Satu pekan  berlalu tidak tampak perubahan yang diharapkan . Fikri malah terlihat tak berdaya, “Sudah satu pekan minum obatnya seharusnya anak ini sudah lebih segar, Bu.” Kata dokter spesialis anak saat Fikri berobat ke kliniknya. Setelah lebih intensif diperiksa dokter bermata sipit itu melanjutkan perkataannya, “Anaknya layu, Bu. Dirawat saja ya?” Kulirik Fikri duduk sambil menyandarkan kepalanya seolah lehernya tak mampu lagi menopang kepalanya.

Akhirnya Fikri dibawa ke rumah sakit umum di daerahku. Sementara Fikri diletakkan di bangsal karena kamar lain penuh. Di ruang ini hanya ada dua kamar mandi.  Jika ingin buang air kecil Fikri masih mampu berjalan sendiri ke kamar kecil. Hari ketiga aku  merasa aneh, urine Fikri terlihat berwarna  kemerahan. Untuk meyakinkan diri  sampai-sampai urinenya kutampung ditanganku. Tidak ada wadah yang bisa digunakan waktu  itu. “Mungkin suplemen yang dia minum, Bu” jawab dokter saat aku bertanya perihal warna urine itu.

Saat visit dokter pagi hari urine Fikri aku tampung ke botol bekas air mineral. Baru sehari pindah ke kamar sesuai jatah kami warna urine malah menghitam. Saat dibuang ke kloset urine hitam itu memunculkan semburat merah seperti bercampur darah.

Kening dokter terlihat berkerut saat kusodorkan botol bekas air mineral yang telah berisi urine itu.
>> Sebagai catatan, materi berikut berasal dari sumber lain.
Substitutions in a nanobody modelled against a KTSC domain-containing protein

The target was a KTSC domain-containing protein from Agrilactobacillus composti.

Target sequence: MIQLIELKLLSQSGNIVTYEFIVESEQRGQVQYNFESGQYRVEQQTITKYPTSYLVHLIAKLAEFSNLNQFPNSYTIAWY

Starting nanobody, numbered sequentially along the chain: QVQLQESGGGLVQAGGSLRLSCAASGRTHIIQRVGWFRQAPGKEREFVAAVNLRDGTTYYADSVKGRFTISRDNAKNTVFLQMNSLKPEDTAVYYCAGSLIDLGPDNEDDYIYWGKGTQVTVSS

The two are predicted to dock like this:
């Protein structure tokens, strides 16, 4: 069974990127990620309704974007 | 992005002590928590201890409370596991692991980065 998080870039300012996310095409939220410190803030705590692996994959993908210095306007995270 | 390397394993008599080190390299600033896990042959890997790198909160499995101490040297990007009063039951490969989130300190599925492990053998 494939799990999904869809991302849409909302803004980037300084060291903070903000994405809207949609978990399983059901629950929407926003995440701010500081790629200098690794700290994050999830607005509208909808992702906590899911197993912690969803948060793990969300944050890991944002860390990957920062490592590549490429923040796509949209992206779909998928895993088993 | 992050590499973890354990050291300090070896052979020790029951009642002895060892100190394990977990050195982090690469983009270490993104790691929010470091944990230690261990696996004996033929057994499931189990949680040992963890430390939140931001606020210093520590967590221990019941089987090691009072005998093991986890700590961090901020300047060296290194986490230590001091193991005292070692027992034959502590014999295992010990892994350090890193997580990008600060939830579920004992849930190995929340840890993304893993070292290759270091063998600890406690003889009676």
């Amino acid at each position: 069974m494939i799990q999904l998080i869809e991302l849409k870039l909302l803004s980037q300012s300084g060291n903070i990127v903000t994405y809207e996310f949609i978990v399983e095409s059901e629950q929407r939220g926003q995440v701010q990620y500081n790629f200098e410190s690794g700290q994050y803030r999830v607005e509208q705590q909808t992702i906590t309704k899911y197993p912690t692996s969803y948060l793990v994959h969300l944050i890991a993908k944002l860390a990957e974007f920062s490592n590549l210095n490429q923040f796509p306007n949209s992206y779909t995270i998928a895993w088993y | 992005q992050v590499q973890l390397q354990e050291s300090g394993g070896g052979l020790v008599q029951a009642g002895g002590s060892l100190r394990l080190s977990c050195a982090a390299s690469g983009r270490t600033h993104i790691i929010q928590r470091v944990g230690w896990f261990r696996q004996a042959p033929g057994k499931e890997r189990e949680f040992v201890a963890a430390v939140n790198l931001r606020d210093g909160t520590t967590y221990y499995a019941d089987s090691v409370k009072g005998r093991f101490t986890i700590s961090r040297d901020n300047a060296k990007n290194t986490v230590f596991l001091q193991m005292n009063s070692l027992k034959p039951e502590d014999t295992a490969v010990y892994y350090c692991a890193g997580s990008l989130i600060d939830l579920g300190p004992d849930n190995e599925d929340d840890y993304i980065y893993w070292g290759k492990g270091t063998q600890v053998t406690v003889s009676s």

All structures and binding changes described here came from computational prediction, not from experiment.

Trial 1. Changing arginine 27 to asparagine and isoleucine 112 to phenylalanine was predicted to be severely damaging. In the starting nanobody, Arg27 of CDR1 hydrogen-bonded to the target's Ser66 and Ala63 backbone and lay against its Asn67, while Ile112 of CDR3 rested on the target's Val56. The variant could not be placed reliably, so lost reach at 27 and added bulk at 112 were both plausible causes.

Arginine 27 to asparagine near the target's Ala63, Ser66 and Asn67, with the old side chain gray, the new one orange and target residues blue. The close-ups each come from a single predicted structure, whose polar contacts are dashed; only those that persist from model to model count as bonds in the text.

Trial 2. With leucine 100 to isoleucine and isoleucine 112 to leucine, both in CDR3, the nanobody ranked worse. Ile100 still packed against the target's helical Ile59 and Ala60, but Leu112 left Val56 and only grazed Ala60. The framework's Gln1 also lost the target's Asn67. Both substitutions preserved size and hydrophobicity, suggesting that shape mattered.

Mungkin beliau baru kali ini  mendapati kasus pasien seperti ini. Lalu Fikri diambil sampel darahnya untuk diperiksa lebih lanjut. Hasil lab sangat mengejutkan. “Ureumnya 255. Ini kalau orang dewasa sudah harus cuci darah, Bu. Kejutan untukku masih terus berlanjut. Fikri harus dirujuk ke kota. Ternyata hasil cek laboratorium di tempat lain menunjukkan hasil yang nyaris  sama.  Fikri tetap harus cuci darah. Dan alat cuci darah hanya ada di rumah sakit provinsi. Aku dan suamiku kemudian bergegas mengemasi barang-barang yang akan kami bawa ke rumah sakit rujukan.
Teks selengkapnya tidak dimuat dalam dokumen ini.